Working line by line, output the entries below exactly as they appear.

[Material provided]

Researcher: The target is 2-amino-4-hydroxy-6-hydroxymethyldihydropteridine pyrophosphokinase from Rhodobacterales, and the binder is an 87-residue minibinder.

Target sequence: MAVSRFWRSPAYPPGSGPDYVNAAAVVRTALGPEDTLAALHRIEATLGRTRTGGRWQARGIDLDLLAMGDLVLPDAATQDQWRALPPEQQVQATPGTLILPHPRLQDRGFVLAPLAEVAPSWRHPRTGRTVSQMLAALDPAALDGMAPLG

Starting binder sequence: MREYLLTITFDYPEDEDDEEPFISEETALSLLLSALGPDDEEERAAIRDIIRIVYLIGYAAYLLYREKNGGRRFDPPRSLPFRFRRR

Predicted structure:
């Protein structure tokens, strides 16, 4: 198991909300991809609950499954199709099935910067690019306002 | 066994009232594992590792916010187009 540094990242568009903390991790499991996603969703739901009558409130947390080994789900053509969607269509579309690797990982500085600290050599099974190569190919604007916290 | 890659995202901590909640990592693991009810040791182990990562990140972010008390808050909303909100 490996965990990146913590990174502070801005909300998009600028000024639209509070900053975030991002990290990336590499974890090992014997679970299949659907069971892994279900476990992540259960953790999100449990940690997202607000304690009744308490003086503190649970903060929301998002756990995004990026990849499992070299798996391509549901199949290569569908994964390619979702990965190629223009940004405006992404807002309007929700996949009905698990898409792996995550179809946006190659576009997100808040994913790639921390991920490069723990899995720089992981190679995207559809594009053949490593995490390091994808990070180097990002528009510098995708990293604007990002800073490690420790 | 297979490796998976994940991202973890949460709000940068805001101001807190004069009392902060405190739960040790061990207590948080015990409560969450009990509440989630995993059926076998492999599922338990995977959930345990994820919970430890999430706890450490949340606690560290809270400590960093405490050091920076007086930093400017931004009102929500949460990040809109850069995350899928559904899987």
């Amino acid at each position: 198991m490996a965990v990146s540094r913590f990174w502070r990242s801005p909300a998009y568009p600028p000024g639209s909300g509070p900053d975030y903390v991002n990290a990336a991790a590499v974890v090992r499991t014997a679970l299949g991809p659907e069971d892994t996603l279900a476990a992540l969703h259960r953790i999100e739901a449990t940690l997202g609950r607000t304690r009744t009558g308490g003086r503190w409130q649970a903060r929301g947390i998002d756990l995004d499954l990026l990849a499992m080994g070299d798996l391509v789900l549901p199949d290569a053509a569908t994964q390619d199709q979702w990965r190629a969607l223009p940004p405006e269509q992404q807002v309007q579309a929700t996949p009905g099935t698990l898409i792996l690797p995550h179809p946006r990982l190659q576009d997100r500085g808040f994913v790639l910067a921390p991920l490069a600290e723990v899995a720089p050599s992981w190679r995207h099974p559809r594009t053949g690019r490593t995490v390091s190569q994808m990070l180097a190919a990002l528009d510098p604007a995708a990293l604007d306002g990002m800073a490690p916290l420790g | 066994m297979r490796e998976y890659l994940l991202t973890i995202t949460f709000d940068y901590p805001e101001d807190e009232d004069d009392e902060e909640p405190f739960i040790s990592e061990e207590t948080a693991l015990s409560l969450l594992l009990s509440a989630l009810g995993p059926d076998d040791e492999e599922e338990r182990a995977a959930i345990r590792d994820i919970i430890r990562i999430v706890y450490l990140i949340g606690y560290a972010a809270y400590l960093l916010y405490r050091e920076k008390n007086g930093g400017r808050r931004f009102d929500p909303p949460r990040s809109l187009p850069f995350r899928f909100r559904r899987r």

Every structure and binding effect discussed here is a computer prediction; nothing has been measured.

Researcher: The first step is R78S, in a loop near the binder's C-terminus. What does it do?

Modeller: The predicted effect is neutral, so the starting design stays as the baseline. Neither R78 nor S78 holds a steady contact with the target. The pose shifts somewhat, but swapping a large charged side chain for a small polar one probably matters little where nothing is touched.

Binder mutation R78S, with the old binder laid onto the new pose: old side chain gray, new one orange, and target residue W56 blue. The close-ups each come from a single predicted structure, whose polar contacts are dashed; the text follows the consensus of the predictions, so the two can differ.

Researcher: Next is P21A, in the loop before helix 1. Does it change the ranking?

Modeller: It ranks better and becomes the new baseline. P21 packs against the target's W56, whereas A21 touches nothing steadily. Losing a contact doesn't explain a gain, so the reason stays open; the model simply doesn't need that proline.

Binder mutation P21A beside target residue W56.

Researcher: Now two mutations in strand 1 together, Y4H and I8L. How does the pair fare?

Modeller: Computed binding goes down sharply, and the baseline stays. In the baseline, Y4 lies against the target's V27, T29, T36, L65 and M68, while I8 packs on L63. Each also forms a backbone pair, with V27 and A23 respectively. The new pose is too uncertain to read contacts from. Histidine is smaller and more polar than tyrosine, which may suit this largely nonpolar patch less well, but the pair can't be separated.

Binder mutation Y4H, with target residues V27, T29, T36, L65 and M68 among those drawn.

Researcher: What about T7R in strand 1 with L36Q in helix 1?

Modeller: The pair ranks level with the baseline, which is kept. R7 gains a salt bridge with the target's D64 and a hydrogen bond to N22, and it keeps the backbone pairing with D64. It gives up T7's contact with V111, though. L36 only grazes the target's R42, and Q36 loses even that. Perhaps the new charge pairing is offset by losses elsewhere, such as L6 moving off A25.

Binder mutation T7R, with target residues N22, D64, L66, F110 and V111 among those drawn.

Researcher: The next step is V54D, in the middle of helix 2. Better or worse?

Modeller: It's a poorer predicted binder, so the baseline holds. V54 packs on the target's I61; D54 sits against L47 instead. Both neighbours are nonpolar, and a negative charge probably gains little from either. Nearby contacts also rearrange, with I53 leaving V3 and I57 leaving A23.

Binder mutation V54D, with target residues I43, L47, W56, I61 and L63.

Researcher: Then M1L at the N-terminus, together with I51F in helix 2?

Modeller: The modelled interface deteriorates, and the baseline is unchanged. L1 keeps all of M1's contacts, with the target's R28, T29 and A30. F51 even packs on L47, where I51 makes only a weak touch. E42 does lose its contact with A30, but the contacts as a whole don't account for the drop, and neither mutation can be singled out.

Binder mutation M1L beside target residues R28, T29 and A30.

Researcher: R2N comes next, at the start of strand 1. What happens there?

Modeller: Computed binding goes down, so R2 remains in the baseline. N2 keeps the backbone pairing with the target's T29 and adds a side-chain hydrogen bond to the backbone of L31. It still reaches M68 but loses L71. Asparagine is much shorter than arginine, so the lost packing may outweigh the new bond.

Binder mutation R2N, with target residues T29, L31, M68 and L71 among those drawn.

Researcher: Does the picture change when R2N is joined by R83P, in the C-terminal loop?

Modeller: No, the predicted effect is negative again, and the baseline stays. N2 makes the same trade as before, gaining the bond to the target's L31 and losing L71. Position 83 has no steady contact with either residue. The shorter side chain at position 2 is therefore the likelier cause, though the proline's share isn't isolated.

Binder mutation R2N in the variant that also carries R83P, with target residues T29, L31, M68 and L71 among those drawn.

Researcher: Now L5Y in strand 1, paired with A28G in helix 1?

[/Material provided]

# Answer to this problem
Researcher: The target is 2-amino-4-hydroxy-6-hydroxymethyldihydropteridine pyrophosphokinase from Rhodobacterales, and the binder is an 87-residue minibinder.

Target sequence: MAVSRFWRSPAYPPGSGPDYVNAAAVVRTALGPEDTLAALHRIEATLGRTRTGGRWQARGIDLDLLAMGDLVLPDAATQDQWRALPPEQQVQATPGTLILPHPRLQDRGFVLAPLAEVAPSWRHPRTGRTVSQMLAALDPAALDGMAPLG

Starting binder sequence: MREYLLTITFDYPEDEDDEEPFISEETALSLLLSALGPDDEEERAAIRDIIRIVYLIGYAAYLLYREKNGGRRFDPPRSLPFRFRRR

Predicted structure:
């Protein structure tokens, strides 16, 4: 198991909300991809609950499954199709099935910067690019306002 | 066994009232594992590792916010187009 540094990242568009903390991790499991996603969703739901009558409130947390080994789900053509969607269509579309690797990982500085600290050599099974190569190919604007916290 | 890659995202901590909640990592693991009810040791182990990562990140972010008390808050909303909100 490996965990990146913590990174502070801005909300998009600028000024639209509070900053975030991002990290990336590499974890090992014997679970299949659907069971892994279900476990992540259960953790999100449990940690997202607000304690009744308490003086503190649970903060929301998002756990995004990026990849499992070299798996391509549901199949290569569908994964390619979702990965190629223009940004405006992404807002309007929700996949009905698990898409792996995550179809946006190659576009997100808040994913790639921390991920490069723990899995720089992981190679995207559809594009053949490593995490390091994808990070180097990002528009510098995708990293604007990002800073490690420790 | 297979490796998976994940991202973890949460709000940068805001101001807190004069009392902060405190739960040790061990207590948080015990409560969450009990509440989630995993059926076998492999599922338990995977959930345990994820919970430890999430706890450490949340606690560290809270400590960093405490050091920076007086930093400017931004009102929500949460990040809109850069995350899928559904899987």
């Amino acid at each position: 198991m490996a965990v990146s540094r913590f990174w502070r990242s801005p909300a998009y568009p600028p000024g639209s909300g509070p900053d975030y903390v991002n990290a990336a991790a590499v974890v090992r499991t014997a679970l299949g991809p659907e069971d892994t996603l279900a476990a992540l969703h259960r953790i999100e739901a449990t940690l997202g609950r607000t304690r009744t009558g308490g003086r503190w409130q649970a903060r929301g947390i998002d756990l995004d499954l990026l990849a499992m080994g070299d798996l391509v789900l549901p199949d290569a053509a569908t994964q390619d199709q979702w990965r190629a969607l223009p940004p405006e269509q992404q807002v309007q579309a929700t996949p009905g099935t698990l898409i792996l690797p995550h179809p946006r990982l190659q576009d997100r500085g808040f994913v790639l910067a921390p991920l490069a600290e723990v899995a720089p050599s992981w190679r995207h099974p559809r594009t053949g690019r490593t995490v390091s190569q994808m990070l180097a190919a990002l528009d510098p604007a995708a990293l604007d306002g990002m800073a490690p916290l420790g | 066994m297979r490796e998976y890659l994940l991202t973890i995202t949460f709000d940068y901590p805001e101001d807190e009232d004069d009392e902060e909640p405190f739960i040790s990592e061990e207590t948080a693991l015990s409560l969450l594992l009990s509440a989630l009810g995993p059926d076998d040791e492999e599922e338990r182990a995977a959930i345990r590792d994820i919970i430890r990562i999430v706890y450490l990140i949340g606690y560290a972010a809270y400590l960093l916010y405490r050091e920076k008390n007086g930093g400017r808050r931004f009102d929500p909303p949460r990040s809109l187009p850069f995350r899928f909100r559904r899987r």

Every structure and binding effect discussed here is a computer prediction; nothing has been measured.

Researcher: The first step is R78S, in a loop near the binder's C-terminus. What does it do?

Modeller: The predicted effect is neutral, so the starting design stays as the baseline. Neither R78 nor S78 holds a steady contact with the target. The pose shifts somewhat, but swapping a large charged side chain for a small polar one probably matters little where nothing is touched.

Binder mutation R78S, with the old binder laid onto the new pose: old side chain gray, new one orange, and target residue W56 blue. The close-ups each come from a single predicted structure, whose polar contacts are dashed; the text follows the consensus of the predictions, so the two can differ.

Researcher: Next is P21A, in the loop before helix 1. Does it change the ranking?

Modeller: It ranks better and becomes the new baseline. P21 packs against the target's W56, whereas A21 touches nothing steadily. Losing a contact doesn't explain a gain, so the reason stays open; the model simply doesn't need that proline.

Binder mutation P21A beside target residue W56.

Researcher: Now two mutations in strand 1 together, Y4H and I8L. How does the pair fare?

Modeller: Computed binding goes down sharply, and the baseline stays. In the baseline, Y4 lies against the target's V27, T29, T36, L65 and M68, while I8 packs on L63. Each also forms a backbone pair, with V27 and A23 respectively. The new pose is too uncertain to read contacts from. Histidine is smaller and more polar than tyrosine, which may suit this largely nonpolar patch less well, but the pair can't be separated.

Binder mutation Y4H, with target residues V27, T29, T36, L65 and M68 among those drawn.

Researcher: What about T7R in strand 1 with L36Q in helix 1?

Modeller: The pair ranks level with the baseline, which is kept. R7 gains a salt bridge with the target's D64 and a hydrogen bond to N22, and it keeps the backbone pairing with D64. It gives up T7's contact with V111, though. L36 only grazes the target's R42, and Q36 loses even that. Perhaps the new charge pairing is offset by losses elsewhere, such as L6 moving off A25.

Binder mutation T7R, with target residues N22, D64, L66, F110 and V111 among those drawn.

Researcher: The next step is V54D, in the middle of helix 2. Better or worse?

Modeller: It's a poorer predicted binder, so the baseline holds. V54 packs on the target's I61; D54 sits against L47 instead. Both neighbours are nonpolar, and a negative charge probably gains little from either. Nearby contacts also rearrange, with I53 leaving V3 and I57 leaving A23.

Binder mutation V54D, with target residues I43, L47, W56, I61 and L63.

Researcher: Then M1L at the N-terminus, together with I51F in helix 2?

Modeller: The modelled interface deteriorates, and the baseline is unchanged. L1 keeps all of M1's contacts, with the target's R28, T29 and A30. F51 even packs on L47, where I51 makes only a weak touch. E42 does lose its contact with A30, but the contacts as a whole don't account for the drop, and neither mutation can be singled out.

Binder mutation M1L beside target residues R28, T29 and A30.

Researcher: R2N comes next, at the start of strand 1. What happens there?

Modeller: Computed binding goes down, so R2 remains in the baseline. N2 keeps the backbone pairing with the target's T29 and adds a side-chain hydrogen bond to the backbone of L31. It still reaches M68 but loses L71. Asparagine is much shorter than arginine, so the lost packing may outweigh the new bond.

Binder mutation R2N, with target residues T29, L31, M68 and L71 among those drawn.

Researcher: Does the picture change when R2N is joined by R83P, in the C-terminal loop?

Modeller: No, the predicted effect is negative again, and the baseline stays. N2 makes the same trade as before, gaining the bond to the target's L31 and losing L71. Position 83 has no steady contact with either residue. The shorter side chain at position 2 is therefore the likelier cause, though the proline's share isn't isolated.

Binder mutation R2N in the variant that also carries R83P, with target residues T29, L31, M68 and L71 among those drawn.

Researcher: Now L5Y in strand 1, paired with A28G in helix 1?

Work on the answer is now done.